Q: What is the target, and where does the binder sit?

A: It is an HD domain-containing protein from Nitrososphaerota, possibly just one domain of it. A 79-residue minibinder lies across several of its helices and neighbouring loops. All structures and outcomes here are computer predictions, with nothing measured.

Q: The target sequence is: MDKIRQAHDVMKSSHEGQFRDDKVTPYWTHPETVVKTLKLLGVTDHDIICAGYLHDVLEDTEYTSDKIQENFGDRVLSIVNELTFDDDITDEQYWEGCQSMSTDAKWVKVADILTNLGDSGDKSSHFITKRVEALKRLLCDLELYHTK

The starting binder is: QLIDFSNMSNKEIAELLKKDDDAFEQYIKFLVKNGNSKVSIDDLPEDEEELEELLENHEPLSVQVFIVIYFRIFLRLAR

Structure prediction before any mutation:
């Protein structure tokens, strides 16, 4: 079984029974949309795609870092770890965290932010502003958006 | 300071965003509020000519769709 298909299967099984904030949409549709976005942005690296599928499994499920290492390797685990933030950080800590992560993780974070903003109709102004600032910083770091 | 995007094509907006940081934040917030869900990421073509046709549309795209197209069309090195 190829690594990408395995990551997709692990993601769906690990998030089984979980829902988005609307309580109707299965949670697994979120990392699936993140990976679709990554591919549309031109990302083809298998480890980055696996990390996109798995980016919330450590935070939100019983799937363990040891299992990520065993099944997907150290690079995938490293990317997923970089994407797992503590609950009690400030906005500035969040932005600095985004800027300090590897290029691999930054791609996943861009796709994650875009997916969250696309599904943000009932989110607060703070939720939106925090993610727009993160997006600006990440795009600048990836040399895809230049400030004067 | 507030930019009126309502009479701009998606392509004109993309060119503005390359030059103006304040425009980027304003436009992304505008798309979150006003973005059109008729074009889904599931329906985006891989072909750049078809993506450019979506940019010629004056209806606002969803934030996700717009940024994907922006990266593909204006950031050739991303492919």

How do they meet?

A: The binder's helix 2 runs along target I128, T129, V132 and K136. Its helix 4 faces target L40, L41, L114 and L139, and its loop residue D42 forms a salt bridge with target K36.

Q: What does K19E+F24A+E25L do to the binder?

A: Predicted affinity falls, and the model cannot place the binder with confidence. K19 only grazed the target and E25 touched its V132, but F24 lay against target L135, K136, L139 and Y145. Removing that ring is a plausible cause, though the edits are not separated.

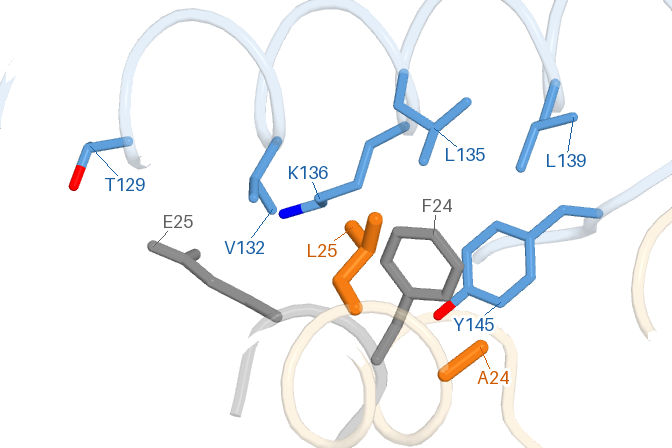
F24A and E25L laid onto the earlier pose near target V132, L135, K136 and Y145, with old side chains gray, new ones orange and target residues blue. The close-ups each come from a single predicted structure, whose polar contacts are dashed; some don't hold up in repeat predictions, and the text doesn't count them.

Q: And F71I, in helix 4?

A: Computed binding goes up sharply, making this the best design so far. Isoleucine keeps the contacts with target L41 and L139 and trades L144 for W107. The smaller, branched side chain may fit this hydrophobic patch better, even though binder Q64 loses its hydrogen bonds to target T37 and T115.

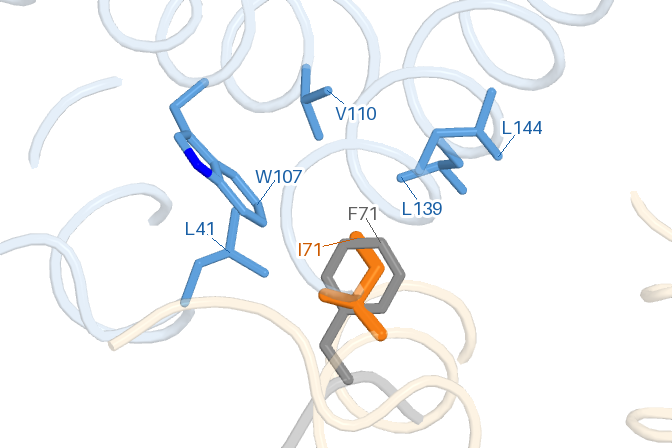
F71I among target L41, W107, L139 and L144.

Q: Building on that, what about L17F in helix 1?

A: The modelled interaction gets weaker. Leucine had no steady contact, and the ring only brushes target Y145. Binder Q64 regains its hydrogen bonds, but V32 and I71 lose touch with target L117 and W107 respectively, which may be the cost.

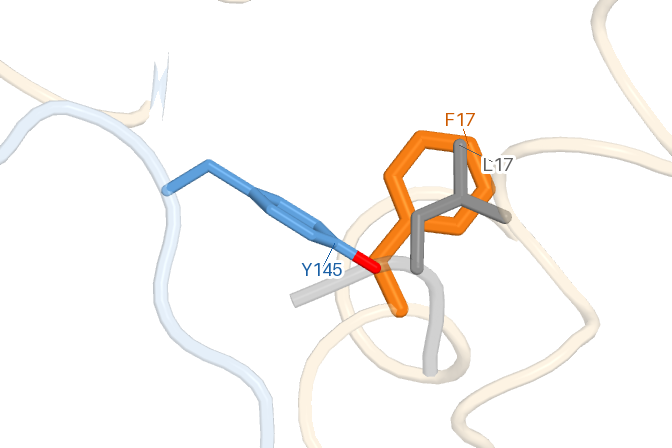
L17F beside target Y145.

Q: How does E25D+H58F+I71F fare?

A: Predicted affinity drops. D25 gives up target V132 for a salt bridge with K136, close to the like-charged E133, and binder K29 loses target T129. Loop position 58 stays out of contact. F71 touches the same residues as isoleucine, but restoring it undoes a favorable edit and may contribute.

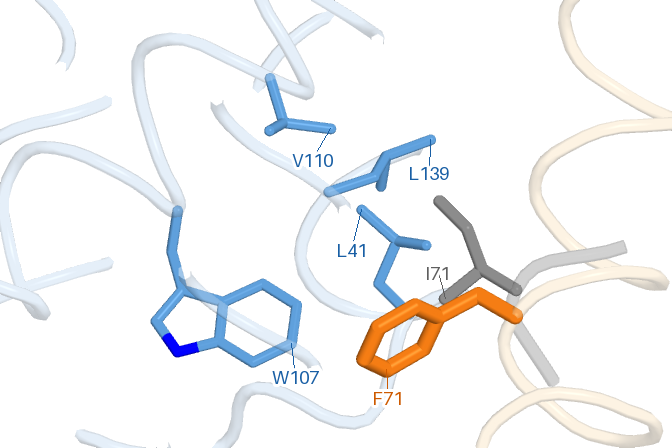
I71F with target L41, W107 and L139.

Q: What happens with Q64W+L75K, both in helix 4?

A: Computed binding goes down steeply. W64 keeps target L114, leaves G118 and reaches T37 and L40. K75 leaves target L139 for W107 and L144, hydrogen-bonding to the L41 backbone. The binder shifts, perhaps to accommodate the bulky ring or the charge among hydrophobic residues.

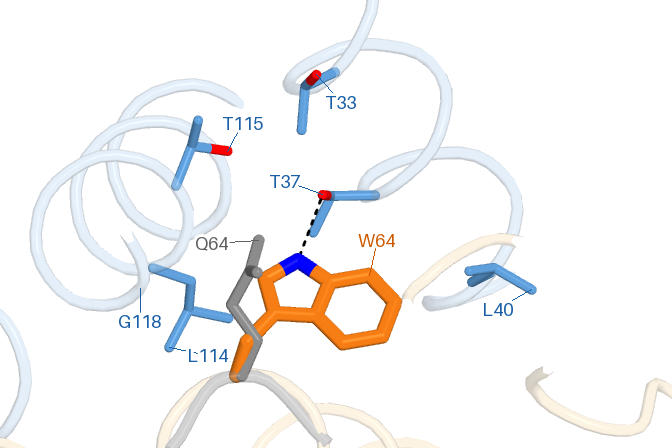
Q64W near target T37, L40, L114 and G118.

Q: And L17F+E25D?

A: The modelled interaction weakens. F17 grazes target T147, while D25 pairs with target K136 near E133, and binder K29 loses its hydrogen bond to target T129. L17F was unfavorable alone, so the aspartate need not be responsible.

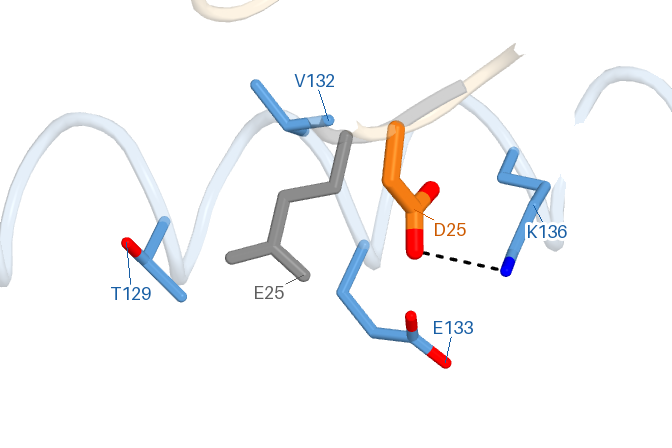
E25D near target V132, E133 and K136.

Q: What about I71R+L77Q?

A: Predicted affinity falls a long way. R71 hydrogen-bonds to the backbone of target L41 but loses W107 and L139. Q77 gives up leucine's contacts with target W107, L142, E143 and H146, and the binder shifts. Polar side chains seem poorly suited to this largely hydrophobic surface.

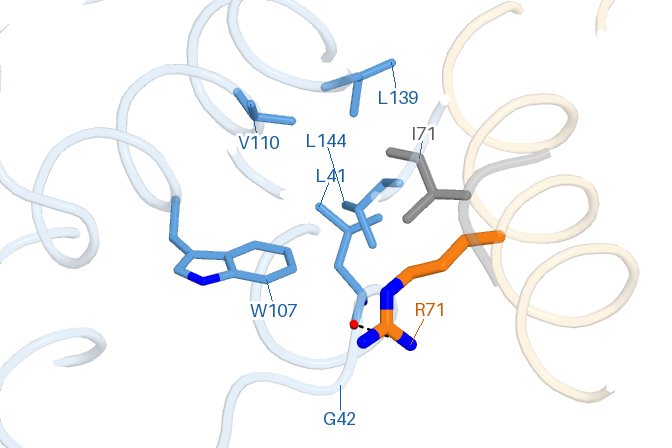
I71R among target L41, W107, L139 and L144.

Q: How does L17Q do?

= = = = =

THE PROBLEM: Transcribe, exactly and without additions, the lines of the records above, beginning with the line that contains "L17F beside target Y145." and ending with the line that contains "A: Predicted affinity drops.", both included.

WRITTEN ANSWER:
L17F beside target Y145.

Q: How does E25D+H58F+I71F fare?

A: Predicted affinity drops. D25 gives up target V132 for a salt bridge with K136, close to the like-charged E133, and binder K29 loses target T129. Loop position 58 stays out of contact. F71 touches the same residues as isoleucine, but restoring it undoes a favorable edit and may contribute.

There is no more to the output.